Last week, the Congressional Budget Office released its preliminary estimate of federal income and expenses for the government’s 2020 fiscal year, which ended on September 30. During those 12 months, the federal government is estimated to have collected $3.4 trillion in taxes and spent $6.5 trillion, creating a one-year record deficit of $3.1 trillion. Prior to COVID, the 2020 deficit was expected to “only” be $1 trillion; the unexpected $2.1 trillion increase is almost completely a result of spending either related to the coronavirus or bundled with a pandemic-related expenditure.
The U.S. government borrowed almost half of the money it spent in the past year.
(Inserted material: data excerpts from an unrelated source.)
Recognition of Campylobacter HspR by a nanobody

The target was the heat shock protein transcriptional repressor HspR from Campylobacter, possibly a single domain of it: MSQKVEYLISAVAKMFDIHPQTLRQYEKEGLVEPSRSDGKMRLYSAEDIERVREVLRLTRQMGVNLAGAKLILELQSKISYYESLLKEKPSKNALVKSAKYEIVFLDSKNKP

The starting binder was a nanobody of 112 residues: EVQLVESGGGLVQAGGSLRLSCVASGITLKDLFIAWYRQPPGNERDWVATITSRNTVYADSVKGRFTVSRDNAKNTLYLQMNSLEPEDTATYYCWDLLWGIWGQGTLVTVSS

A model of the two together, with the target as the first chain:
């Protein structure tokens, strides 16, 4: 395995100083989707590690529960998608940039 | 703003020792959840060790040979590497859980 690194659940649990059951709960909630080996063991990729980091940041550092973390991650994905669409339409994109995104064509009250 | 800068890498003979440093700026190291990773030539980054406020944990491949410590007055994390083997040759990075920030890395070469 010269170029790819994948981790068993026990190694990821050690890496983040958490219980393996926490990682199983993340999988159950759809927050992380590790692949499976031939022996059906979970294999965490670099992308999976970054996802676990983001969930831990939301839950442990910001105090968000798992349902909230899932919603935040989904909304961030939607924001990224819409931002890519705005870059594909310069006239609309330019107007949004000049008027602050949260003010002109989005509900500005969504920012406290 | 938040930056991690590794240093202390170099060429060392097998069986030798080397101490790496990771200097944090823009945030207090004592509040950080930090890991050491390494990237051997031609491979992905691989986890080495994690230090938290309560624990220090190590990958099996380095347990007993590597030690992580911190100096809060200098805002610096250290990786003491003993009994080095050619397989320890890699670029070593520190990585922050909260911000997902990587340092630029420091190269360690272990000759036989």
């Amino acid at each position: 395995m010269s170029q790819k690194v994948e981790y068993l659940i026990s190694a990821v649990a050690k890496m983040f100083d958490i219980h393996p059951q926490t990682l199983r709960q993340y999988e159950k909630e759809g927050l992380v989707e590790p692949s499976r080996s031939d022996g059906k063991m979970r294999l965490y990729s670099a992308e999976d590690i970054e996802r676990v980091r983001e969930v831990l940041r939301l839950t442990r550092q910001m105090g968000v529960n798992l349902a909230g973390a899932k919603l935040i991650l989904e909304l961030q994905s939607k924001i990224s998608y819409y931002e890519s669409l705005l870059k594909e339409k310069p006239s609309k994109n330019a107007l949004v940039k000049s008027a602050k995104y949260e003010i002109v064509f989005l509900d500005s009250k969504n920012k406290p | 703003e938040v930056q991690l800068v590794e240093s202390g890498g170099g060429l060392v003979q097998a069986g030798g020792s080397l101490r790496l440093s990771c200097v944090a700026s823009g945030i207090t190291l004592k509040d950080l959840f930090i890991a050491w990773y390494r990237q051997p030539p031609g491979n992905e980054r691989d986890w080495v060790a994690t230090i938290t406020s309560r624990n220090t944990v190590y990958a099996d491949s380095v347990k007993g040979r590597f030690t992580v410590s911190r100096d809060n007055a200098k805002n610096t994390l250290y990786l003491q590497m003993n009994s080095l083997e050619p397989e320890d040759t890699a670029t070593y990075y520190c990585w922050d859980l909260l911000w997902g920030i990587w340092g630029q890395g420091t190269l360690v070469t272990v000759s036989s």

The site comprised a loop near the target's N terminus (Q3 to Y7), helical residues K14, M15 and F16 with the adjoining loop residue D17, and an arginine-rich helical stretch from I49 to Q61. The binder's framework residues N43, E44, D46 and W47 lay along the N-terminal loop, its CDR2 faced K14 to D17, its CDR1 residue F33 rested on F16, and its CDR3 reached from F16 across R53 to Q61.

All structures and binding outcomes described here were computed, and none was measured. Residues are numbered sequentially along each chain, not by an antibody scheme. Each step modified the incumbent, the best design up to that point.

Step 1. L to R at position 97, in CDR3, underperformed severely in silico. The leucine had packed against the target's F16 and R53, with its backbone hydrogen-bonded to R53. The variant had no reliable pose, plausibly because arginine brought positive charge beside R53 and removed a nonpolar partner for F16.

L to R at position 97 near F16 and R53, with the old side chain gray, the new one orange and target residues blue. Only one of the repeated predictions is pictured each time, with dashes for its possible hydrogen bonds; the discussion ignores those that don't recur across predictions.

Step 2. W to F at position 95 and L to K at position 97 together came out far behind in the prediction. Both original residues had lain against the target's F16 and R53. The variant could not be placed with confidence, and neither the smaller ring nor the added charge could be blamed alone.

And this occurred in a year in which tax collections were also at record highs.
That the government is operating at a deficit is not particularly noteworthy; the U.S. has run federal deficits in 62 of the 70 years since 1950. What is bothersome is that prior to the coronavirus, the U.S. was already running annual deficits similar to those during the financial crisis of 2009. Prior to the outbreak, the U.S. economy was operating at near full employment – suggesting a level of government spending unprecedented relative to circumstances. Since the onset of the virus, the budget deficit has tripled.
Annual budget deficits add to the national debt, which as of September 1 officially stood at more than $26.7 trillion. However, government accounting is tricky. The U.S. has another $90 trillion in unfunded liabilities related to Social Security and Medicare obligations. Because of accounting rules, that $90 trillion isn’t included in the national debt, even though every Social Security and Medicare recipients certainly expects the government to fulfill those promises.
Combining the official national debt figure with the off-balance sheet liabilities produces a total effective national debt of about $120 trillion. For perspective, there are 145 million federal taxpayers in the U.S., meaning that each taxpayer’s share of that $120 trillion is $800,000.
Those figures are hard to even comprehend.
I know the arguments why neither the debt nor the deficit should concern us. The taxing power of the U.S. government is a massive asset that, like Social Security and Medicare liabilities, isn’t on the balance sheet. As long as the U.S. can refinance its debt, we never have to pay the principal. And if refinancing does become an issue, it will hit Japan and most European countries before it does us.
Excuse me if those points don’t completely assuage my concern.